** Data to process follows **

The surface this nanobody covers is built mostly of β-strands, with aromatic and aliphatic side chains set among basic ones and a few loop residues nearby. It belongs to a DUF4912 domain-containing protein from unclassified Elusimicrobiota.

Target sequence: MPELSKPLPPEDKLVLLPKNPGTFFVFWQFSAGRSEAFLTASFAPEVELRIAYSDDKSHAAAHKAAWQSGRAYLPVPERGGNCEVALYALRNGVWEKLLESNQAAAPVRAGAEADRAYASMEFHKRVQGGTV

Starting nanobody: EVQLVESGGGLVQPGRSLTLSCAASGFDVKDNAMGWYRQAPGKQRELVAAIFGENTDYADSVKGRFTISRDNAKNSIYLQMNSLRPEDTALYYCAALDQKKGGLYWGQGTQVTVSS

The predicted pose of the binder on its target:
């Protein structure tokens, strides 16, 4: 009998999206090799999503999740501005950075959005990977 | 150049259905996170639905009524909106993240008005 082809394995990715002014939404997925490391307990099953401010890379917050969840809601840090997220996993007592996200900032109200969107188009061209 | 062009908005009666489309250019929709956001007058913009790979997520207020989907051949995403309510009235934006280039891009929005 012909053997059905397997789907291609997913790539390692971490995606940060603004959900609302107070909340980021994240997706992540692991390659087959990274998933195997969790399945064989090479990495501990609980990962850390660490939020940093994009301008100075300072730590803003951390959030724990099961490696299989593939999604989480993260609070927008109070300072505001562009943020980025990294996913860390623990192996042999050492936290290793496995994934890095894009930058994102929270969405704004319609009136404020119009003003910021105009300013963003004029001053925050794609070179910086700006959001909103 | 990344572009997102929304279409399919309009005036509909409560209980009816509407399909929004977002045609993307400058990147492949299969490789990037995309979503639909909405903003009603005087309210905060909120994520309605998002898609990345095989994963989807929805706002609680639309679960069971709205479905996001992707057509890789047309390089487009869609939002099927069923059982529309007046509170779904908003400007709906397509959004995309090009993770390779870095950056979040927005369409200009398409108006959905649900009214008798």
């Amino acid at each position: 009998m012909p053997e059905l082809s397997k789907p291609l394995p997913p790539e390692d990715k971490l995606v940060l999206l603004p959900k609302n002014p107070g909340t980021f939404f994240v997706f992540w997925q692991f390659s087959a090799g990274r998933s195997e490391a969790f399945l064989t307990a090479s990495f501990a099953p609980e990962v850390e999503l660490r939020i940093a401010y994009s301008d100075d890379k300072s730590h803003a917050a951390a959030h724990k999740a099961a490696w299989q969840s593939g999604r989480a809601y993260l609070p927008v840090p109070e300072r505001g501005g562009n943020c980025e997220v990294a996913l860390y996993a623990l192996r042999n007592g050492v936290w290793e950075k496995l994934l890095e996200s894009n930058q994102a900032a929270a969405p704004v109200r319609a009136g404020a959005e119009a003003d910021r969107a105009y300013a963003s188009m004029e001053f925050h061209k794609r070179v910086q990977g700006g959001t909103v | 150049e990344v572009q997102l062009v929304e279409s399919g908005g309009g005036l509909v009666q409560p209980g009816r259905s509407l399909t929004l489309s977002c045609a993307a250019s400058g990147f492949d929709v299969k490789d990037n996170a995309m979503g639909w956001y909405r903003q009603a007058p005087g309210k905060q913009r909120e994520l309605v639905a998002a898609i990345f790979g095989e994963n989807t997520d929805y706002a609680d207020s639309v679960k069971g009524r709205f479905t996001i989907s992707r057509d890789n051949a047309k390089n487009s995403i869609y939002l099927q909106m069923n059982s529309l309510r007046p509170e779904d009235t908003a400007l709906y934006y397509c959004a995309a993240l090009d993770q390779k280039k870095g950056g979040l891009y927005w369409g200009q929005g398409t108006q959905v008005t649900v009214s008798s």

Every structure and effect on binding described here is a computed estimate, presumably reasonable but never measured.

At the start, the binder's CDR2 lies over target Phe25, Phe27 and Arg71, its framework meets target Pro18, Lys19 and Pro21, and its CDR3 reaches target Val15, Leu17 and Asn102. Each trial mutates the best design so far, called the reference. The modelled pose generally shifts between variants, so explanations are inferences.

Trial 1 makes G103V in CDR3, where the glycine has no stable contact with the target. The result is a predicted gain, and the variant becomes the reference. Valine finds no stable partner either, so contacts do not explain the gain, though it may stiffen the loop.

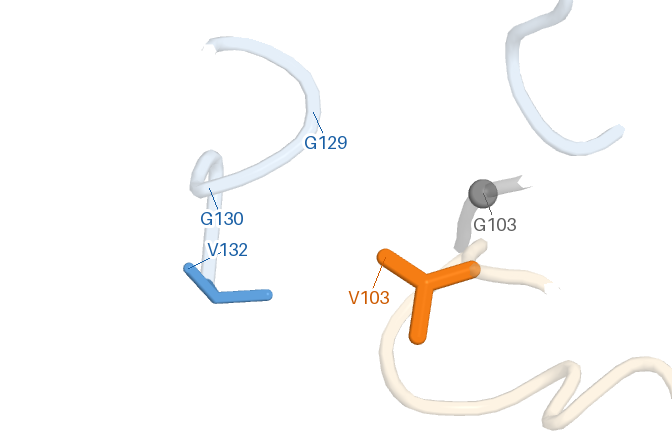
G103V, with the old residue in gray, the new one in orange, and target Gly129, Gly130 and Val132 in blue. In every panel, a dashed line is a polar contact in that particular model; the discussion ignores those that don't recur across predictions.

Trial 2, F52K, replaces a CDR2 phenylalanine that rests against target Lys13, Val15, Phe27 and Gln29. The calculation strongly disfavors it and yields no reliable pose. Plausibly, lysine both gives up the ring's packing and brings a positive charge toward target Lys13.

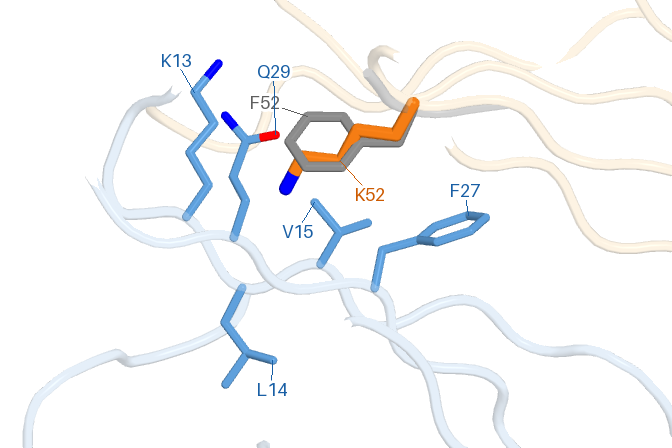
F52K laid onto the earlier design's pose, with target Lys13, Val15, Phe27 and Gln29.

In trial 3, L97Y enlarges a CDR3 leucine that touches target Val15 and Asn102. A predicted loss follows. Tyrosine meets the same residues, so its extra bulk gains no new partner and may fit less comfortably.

** End of Data to process **

Task objective — The answer should consist of the lines from the first line of the entries through the line with "The predicted pose", copied exactly.

Exercise answer —
The surface this nanobody covers is built mostly of β-strands, with aromatic and aliphatic side chains set among basic ones and a few loop residues nearby. It belongs to a DUF4912 domain-containing protein from unclassified Elusimicrobiota.

Target sequence: MPELSKPLPPEDKLVLLPKNPGTFFVFWQFSAGRSEAFLTASFAPEVELRIAYSDDKSHAAAHKAAWQSGRAYLPVPERGGNCEVALYALRNGVWEKLLESNQAAAPVRAGAEADRAYASMEFHKRVQGGTV

Starting nanobody: EVQLVESGGGLVQPGRSLTLSCAASGFDVKDNAMGWYRQAPGKQRELVAAIFGENTDYADSVKGRFTISRDNAKNSIYLQMNSLRPEDTALYYCAALDQKKGGLYWGQGTQVTVSS

The predicted pose of the binder on its target:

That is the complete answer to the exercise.